» PROBLEM TO SOLVE:
Among the entries below, find the line with "N to D at 58, overlaid" and the line with "A to E at 50, overlaid". Return exactly those lines and every line between them, but no pictures.

» RECORDS TO PROCESS:

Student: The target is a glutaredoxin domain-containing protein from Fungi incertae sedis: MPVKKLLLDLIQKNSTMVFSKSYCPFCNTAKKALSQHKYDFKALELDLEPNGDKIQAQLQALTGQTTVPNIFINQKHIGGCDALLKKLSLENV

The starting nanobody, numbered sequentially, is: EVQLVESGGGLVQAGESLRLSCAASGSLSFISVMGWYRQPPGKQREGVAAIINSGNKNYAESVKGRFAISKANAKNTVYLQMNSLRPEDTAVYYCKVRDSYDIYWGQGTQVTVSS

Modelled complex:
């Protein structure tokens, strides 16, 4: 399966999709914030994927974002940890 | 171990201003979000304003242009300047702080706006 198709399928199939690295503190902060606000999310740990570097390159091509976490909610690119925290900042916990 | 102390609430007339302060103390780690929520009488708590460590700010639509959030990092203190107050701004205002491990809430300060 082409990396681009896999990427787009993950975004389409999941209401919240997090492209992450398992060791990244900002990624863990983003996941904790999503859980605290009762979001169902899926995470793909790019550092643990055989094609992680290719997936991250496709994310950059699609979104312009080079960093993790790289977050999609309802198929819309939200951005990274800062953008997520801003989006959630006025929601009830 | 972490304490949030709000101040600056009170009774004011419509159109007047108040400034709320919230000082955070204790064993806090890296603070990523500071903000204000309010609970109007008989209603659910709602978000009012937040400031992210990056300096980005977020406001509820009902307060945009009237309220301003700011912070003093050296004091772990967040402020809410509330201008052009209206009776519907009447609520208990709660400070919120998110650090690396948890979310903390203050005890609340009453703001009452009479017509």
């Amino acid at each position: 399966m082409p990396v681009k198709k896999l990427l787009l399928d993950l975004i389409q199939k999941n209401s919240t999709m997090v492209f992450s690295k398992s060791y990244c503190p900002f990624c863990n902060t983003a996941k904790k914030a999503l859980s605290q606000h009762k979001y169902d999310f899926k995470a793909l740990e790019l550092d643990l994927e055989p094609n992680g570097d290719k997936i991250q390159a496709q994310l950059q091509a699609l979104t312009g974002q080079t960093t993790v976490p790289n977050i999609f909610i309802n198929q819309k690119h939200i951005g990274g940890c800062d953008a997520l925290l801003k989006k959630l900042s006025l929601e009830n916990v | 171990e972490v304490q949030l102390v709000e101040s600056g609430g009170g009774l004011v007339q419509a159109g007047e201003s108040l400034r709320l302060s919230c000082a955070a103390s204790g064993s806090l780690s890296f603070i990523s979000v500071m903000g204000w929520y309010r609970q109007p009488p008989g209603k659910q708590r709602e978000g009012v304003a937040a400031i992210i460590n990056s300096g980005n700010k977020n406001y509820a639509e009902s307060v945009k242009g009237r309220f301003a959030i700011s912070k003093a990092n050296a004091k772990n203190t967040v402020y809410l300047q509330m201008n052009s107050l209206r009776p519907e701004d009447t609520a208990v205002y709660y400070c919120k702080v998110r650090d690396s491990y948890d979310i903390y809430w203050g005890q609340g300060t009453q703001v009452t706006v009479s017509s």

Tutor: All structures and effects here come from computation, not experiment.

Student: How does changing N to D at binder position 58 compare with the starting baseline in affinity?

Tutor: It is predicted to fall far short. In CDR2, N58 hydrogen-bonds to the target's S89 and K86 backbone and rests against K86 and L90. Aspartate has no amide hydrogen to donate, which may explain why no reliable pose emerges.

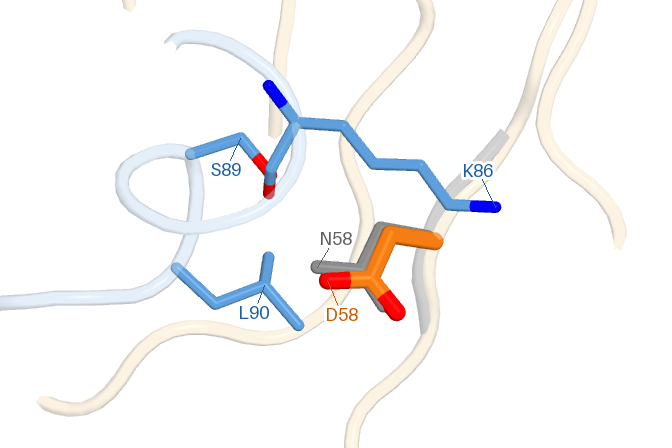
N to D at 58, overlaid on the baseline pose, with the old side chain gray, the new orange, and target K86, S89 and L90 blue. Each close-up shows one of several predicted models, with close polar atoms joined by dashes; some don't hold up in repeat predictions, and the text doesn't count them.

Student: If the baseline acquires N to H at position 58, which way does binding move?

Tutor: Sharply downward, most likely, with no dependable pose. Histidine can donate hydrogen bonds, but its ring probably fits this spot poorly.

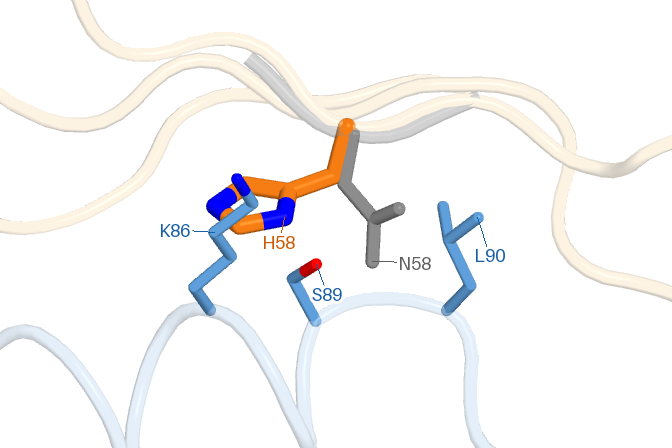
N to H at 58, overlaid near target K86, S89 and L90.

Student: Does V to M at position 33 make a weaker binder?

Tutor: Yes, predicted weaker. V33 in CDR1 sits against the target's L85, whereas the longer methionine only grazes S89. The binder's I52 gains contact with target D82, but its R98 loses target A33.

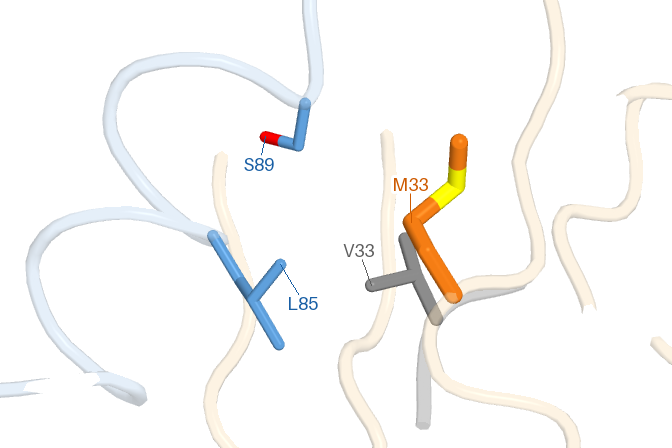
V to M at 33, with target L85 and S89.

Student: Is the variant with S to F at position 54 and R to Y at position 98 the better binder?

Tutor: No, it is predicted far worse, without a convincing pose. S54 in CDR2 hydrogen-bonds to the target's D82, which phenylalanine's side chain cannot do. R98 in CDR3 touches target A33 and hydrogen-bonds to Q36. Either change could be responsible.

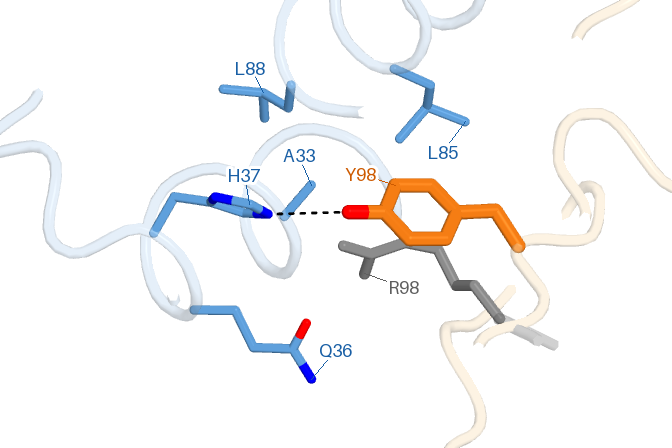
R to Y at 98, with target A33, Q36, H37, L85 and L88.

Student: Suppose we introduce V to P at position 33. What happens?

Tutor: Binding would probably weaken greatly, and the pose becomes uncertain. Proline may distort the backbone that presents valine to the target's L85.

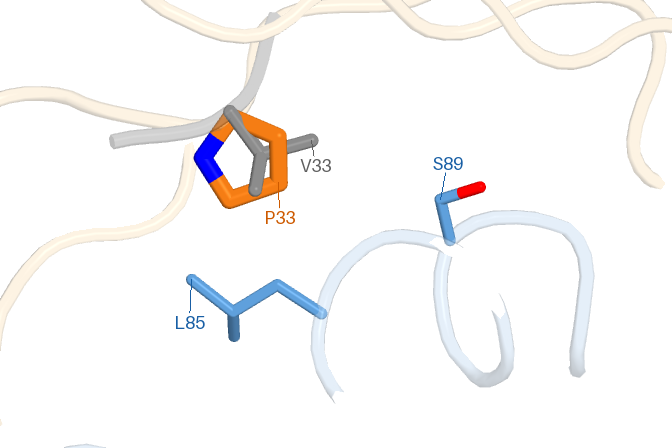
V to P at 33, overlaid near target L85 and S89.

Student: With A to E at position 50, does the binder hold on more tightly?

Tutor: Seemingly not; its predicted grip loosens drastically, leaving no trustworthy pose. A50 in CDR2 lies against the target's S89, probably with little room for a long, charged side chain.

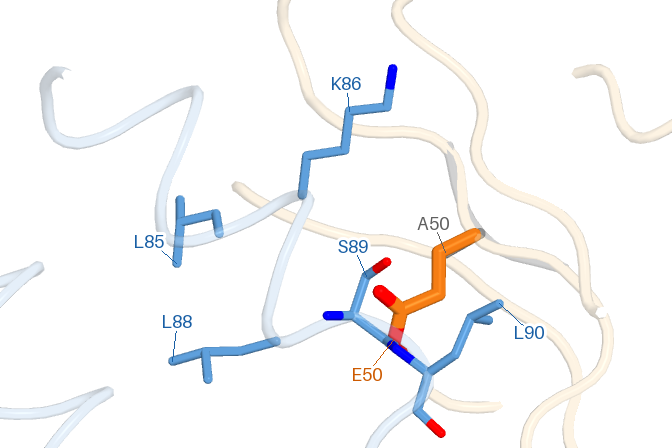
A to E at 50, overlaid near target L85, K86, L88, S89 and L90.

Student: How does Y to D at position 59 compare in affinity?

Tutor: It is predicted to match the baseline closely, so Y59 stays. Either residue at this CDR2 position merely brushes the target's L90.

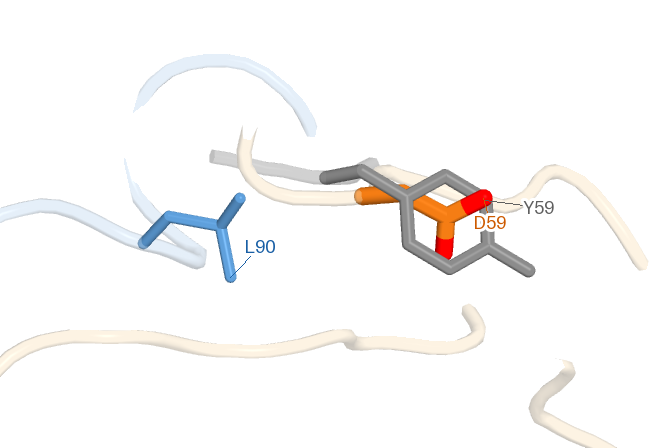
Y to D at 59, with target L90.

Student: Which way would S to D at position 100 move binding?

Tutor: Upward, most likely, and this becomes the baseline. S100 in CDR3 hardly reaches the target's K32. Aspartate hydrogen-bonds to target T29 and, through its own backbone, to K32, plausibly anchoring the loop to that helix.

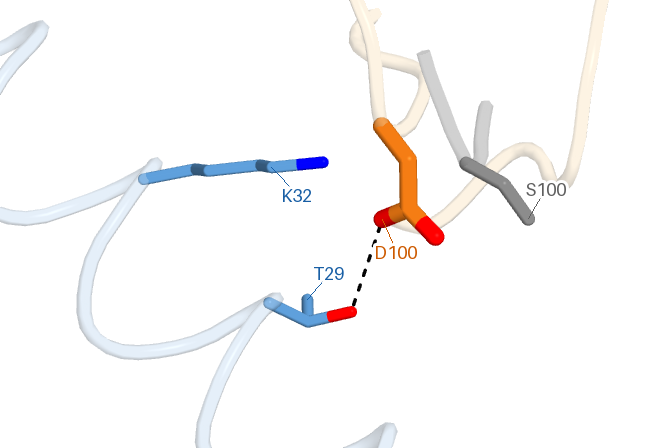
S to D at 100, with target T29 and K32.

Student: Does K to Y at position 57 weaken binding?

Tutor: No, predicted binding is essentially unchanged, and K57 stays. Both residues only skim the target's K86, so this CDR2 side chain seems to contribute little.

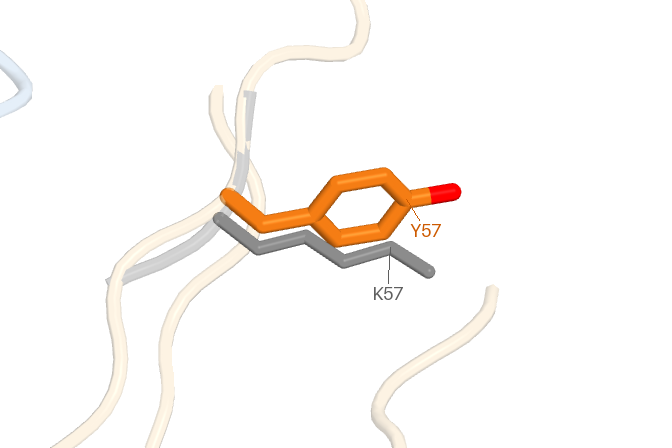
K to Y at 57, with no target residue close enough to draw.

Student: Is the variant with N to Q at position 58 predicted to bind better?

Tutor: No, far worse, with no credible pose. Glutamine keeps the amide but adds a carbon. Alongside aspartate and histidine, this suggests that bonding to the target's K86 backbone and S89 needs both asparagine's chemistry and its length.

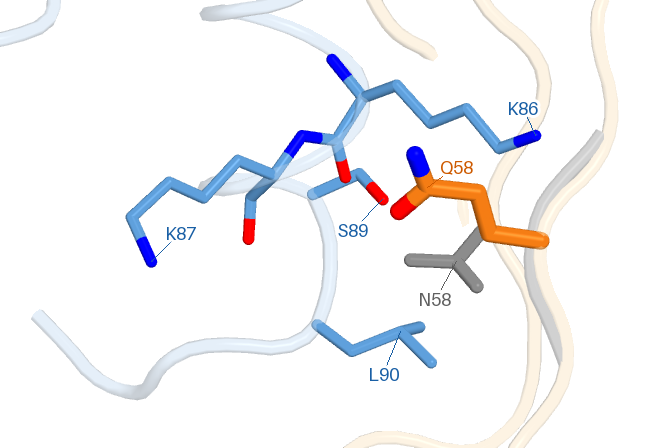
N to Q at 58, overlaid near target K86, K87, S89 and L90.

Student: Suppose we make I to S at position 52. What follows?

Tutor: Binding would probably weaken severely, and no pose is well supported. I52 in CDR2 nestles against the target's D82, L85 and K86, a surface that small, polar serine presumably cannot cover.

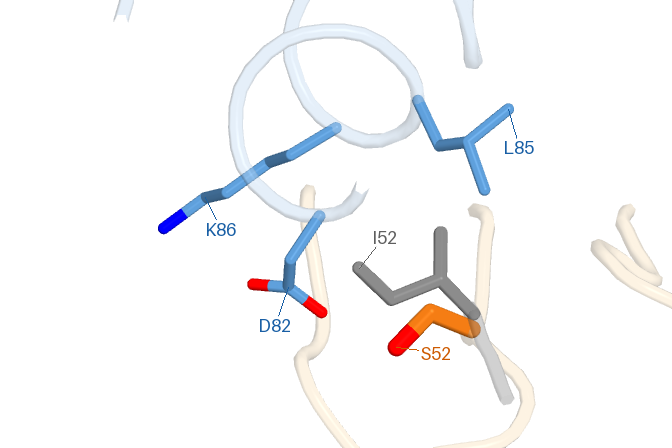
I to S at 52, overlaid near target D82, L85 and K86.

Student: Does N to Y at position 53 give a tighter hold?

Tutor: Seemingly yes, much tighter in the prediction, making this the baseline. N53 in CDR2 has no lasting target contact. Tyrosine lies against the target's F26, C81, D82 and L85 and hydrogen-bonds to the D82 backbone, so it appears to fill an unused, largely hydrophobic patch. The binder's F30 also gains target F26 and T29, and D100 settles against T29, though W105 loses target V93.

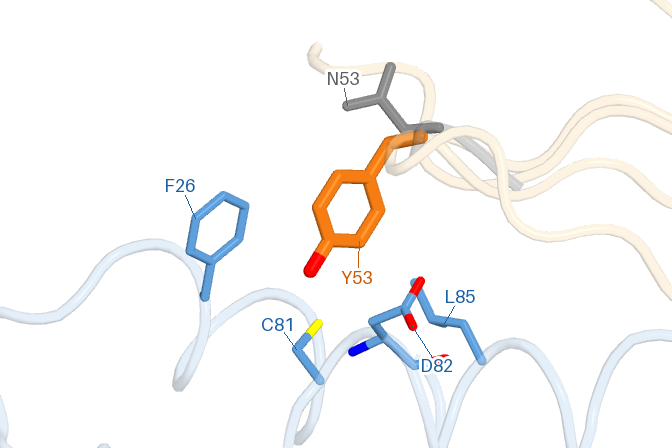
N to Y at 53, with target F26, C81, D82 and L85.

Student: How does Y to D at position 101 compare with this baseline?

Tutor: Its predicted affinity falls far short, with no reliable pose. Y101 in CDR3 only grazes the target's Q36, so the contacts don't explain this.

» EXERCISE RESPONSE:
N to D at 58, overlaid on the baseline pose, with the old side chain gray, the new orange, and target K86, S89 and L90 blue. Each close-up shows one of several predicted models, with close polar atoms joined by dashes; some don't hold up in repeat predictions, and the text doesn't count them.

Student: If the baseline acquires N to H at position 58, which way does binding move?

Tutor: Sharply downward, most likely, with no dependable pose. Histidine can donate hydrogen bonds, but its ring probably fits this spot poorly.

N to H at 58, overlaid near target K86, S89 and L90.

Student: Does V to M at position 33 make a weaker binder?

Tutor: Yes, predicted weaker. V33 in CDR1 sits against the target's L85, whereas the longer methionine only grazes S89. The binder's I52 gains contact with target D82, but its R98 loses target A33.

V to M at 33, with target L85 and S89.

Student: Is the variant with S to F at position 54 and R to Y at position 98 the better binder?

Tutor: No, it is predicted far worse, without a convincing pose. S54 in CDR2 hydrogen-bonds to the target's D82, which phenylalanine's side chain cannot do. R98 in CDR3 touches target A33 and hydrogen-bonds to Q36. Either change could be responsible.

R to Y at 98, with target A33, Q36, H37, L85 and L88.

Student: Suppose we introduce V to P at position 33. What happens?

Tutor: Binding would probably weaken greatly, and the pose becomes uncertain. Proline may distort the backbone that presents valine to the target's L85.

V to P at 33, overlaid near target L85 and S89.

Student: With A to E at position 50, does the binder hold on more tightly?

Tutor: Seemingly not; its predicted grip loosens drastically, leaving no trustworthy pose. A50 in CDR2 lies against the target's S89, probably with little room for a long, charged side chain.

A to E at 50, overlaid near target L85, K86, L88, S89 and L90.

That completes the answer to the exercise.